Guernsey Press

Customer service ‘biggest barrier to unlocking disabled market’

CUSTOMER service is the biggest barrier to unlocking the disabled market, not physical changes.

Published
Purple Tuesday was marked yesterday at the Chamber of Commerce. Left to right, Lisa Vidamour, Hayley Phillips, Katie Bellingham, Nikki Ioannou-Droushiotis, Gill Evans, Carol Le Page, Karen Blanchford, Donovan Lowe, Ben Wratten, Kitty Stewart and Sarah Harvey. (Picture by Peter Frankland, 31433738)

That was the message for this year's Purple Tuesday, which looks at improving the customer experience for disabled people.

Now in its fifth year, Purple Tuesday was celebrated with a drop-in lunch at the Chamber of Commerce for traders and businesses to learn more about how they can gain their share of the ‘purple pound’.

Guernsey Disability Association partnership director Karen Blanchford said were 13,500 people with a disability in Guernsey and 500 more carers.

‘That’s a lot of spending power,’ she said.

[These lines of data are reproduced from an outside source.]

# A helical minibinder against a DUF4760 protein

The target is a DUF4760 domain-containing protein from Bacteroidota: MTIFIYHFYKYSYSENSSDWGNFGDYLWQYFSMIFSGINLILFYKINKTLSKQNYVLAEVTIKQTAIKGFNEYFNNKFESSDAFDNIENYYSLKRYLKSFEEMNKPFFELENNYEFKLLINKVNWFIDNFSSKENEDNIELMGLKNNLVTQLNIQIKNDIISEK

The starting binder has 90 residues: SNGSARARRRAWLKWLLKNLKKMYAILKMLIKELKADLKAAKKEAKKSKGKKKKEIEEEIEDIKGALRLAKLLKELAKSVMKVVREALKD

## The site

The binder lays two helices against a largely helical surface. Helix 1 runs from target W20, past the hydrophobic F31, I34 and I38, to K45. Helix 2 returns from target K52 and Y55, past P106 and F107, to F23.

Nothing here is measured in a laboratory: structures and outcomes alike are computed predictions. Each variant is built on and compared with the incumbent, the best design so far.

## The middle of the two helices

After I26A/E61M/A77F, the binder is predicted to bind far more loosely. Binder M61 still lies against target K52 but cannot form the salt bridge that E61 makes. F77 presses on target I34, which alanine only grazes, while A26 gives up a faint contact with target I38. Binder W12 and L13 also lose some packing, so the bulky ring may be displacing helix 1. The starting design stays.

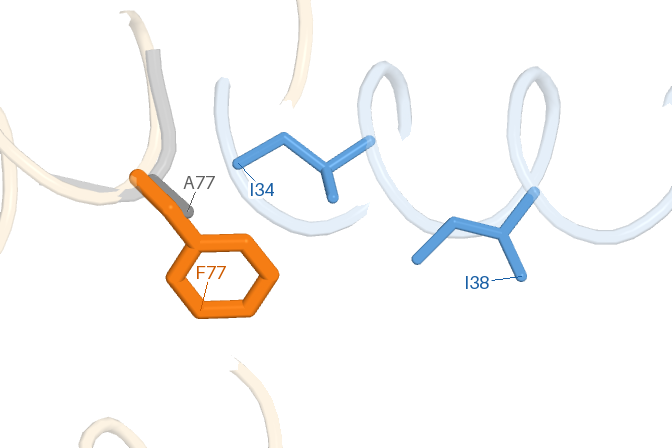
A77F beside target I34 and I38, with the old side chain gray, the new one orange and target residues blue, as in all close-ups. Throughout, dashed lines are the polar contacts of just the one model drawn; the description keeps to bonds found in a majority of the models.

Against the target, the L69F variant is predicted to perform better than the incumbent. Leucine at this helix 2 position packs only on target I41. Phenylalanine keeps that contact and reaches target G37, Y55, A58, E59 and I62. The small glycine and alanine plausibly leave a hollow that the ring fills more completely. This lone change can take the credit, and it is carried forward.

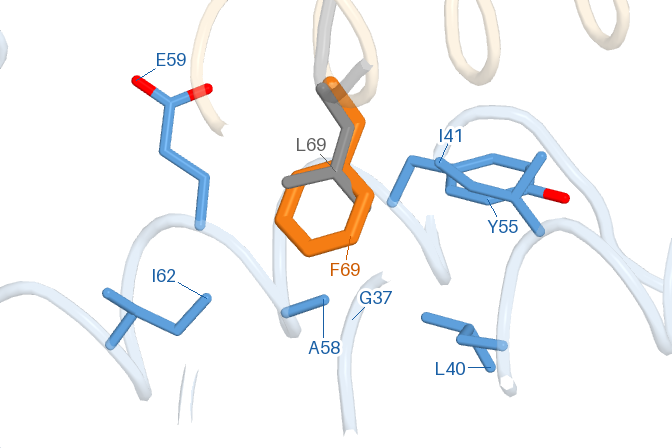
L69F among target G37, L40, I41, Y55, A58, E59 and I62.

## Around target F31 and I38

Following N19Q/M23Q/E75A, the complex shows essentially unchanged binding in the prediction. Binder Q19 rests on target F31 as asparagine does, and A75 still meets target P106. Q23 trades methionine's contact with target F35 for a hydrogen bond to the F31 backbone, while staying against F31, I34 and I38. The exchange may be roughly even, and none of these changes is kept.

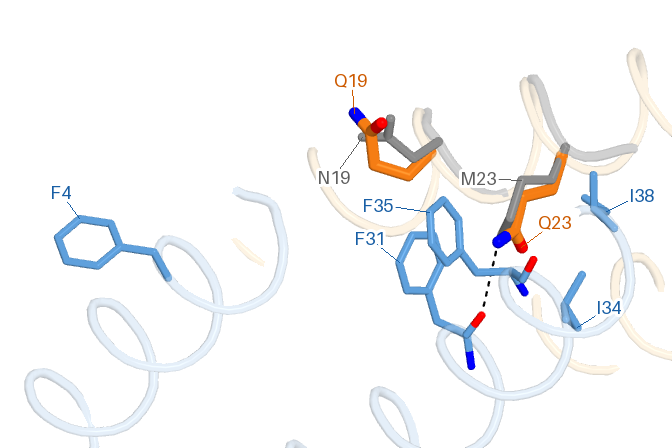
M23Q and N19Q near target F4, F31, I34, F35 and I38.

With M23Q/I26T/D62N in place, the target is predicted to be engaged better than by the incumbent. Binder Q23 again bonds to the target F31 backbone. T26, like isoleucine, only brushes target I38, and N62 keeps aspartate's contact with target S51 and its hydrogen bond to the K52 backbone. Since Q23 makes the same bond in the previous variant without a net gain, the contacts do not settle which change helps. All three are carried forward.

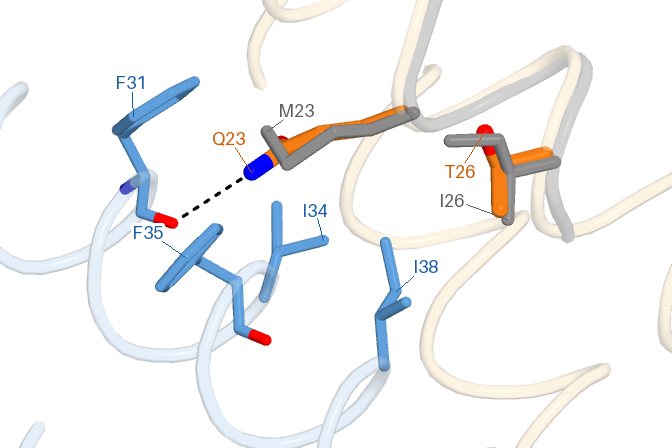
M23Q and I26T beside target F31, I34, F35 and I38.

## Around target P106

‘The purple pound in Guernsey alone is calculated at £2.74m. And the great thing is disabled customers are incredibly loyal and will keep coming back. The biggest barriers are not physical but customer service.

'For example speaking to a person accompanying, not to the person with the disability. Most of the changes business need to make are free or just require a little training.’

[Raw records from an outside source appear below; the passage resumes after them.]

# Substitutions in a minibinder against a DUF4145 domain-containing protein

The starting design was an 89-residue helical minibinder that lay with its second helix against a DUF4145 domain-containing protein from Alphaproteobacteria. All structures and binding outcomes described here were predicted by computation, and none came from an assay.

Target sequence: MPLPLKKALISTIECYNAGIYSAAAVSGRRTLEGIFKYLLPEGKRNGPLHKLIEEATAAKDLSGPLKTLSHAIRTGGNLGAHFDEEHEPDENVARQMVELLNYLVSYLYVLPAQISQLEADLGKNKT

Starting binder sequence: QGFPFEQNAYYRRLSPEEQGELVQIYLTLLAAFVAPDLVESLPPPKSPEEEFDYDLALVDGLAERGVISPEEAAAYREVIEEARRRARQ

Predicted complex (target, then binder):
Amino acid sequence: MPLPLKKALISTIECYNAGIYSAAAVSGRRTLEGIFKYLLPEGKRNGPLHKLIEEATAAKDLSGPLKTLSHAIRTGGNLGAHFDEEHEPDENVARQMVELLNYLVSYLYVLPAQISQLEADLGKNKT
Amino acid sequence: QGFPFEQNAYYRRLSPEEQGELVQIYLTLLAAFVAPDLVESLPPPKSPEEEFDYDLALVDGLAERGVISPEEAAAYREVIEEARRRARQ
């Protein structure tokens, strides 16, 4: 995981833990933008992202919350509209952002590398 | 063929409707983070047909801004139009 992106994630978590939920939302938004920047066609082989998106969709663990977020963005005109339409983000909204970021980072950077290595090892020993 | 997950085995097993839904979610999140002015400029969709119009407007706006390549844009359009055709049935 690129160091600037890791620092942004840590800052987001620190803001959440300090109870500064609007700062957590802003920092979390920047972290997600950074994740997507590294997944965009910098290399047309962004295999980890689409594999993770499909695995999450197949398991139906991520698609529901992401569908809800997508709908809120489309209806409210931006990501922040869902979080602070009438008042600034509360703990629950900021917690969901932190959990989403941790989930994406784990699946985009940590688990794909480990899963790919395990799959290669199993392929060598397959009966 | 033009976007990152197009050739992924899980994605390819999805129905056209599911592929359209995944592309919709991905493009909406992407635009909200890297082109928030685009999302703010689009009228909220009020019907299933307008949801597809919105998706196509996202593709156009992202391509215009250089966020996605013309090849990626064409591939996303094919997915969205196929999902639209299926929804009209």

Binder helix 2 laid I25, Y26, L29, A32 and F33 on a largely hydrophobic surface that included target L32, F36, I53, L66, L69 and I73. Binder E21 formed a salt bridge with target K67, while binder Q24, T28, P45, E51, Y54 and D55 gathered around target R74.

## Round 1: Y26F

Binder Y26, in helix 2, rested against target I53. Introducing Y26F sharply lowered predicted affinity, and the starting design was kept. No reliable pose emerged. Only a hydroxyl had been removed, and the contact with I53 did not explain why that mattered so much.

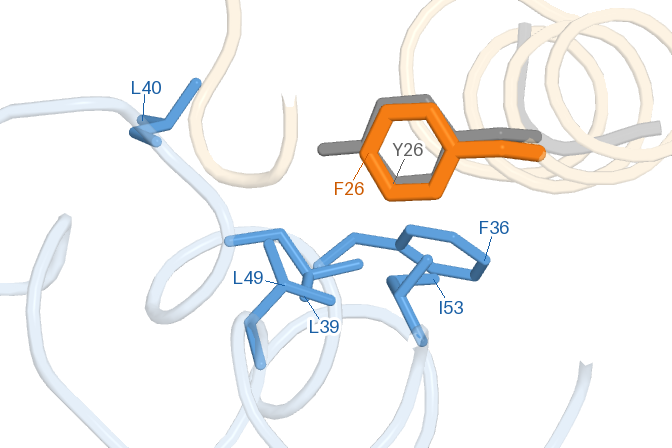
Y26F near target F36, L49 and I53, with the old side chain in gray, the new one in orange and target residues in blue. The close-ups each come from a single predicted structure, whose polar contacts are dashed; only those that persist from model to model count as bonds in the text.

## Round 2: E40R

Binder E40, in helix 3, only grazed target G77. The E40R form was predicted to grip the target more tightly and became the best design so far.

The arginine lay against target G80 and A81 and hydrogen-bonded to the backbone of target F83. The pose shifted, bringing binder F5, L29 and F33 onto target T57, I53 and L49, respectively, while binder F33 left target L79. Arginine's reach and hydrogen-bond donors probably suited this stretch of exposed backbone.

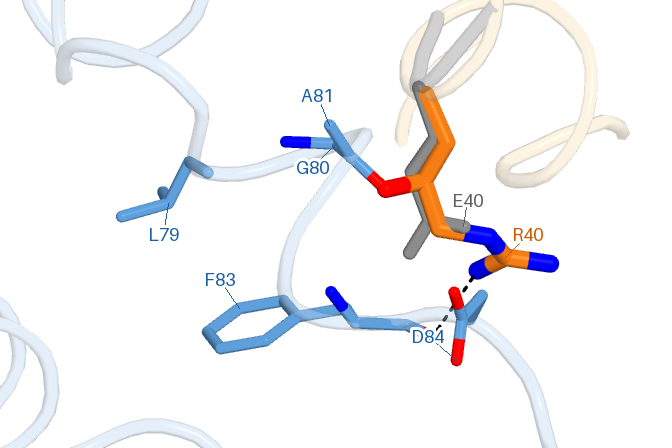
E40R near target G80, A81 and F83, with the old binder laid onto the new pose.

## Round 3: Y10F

Mrs Blanchford said there were good examples in Guernsey of how a little change has attracted repeat custom.

‘Take Barber Jay, they have fabulous customer service and will make small adjustments depending on a customer's need.

'Simple things like turning music down in advance for customers with autism.’

Purple Tuesday encourages businesses to consider making themselves more accessible online too.

Don Lowe from website designers Submarine explained how simple changes can attract customers.

‘Its all about accessibility,' he said. ‘Making sure font sizes and colour contrasts work for everyone and that apps and websites work across all devices. A good example is with screen reader support, often used by the partially sighted. It’s an app that essentially reads what’s on a website, and poor design can really hinder it. Changes like captioning pictures and using capitals in each word in a hashtag makes it work.’

This was the first Purple Tuesday since the introduction of Guernsey’s disability law in September and Mrs Blanchford has seen an uptake in applications for CAE courses which develop understanding of the practicalities of access improvements,with the next two courses already fully booked.

Mrs Blanchford felt the States debate had seen a lot of alarmism about changes businesses would have to make.

‘Unfortunately during the consultation, lead up and the discrimination legislation debate, there was significant scaremongering about reasonable adjustments and other opportunities to improve customer service for persons with disabilities. We have found once organisations engage with partners, that fear is greatly reduced.’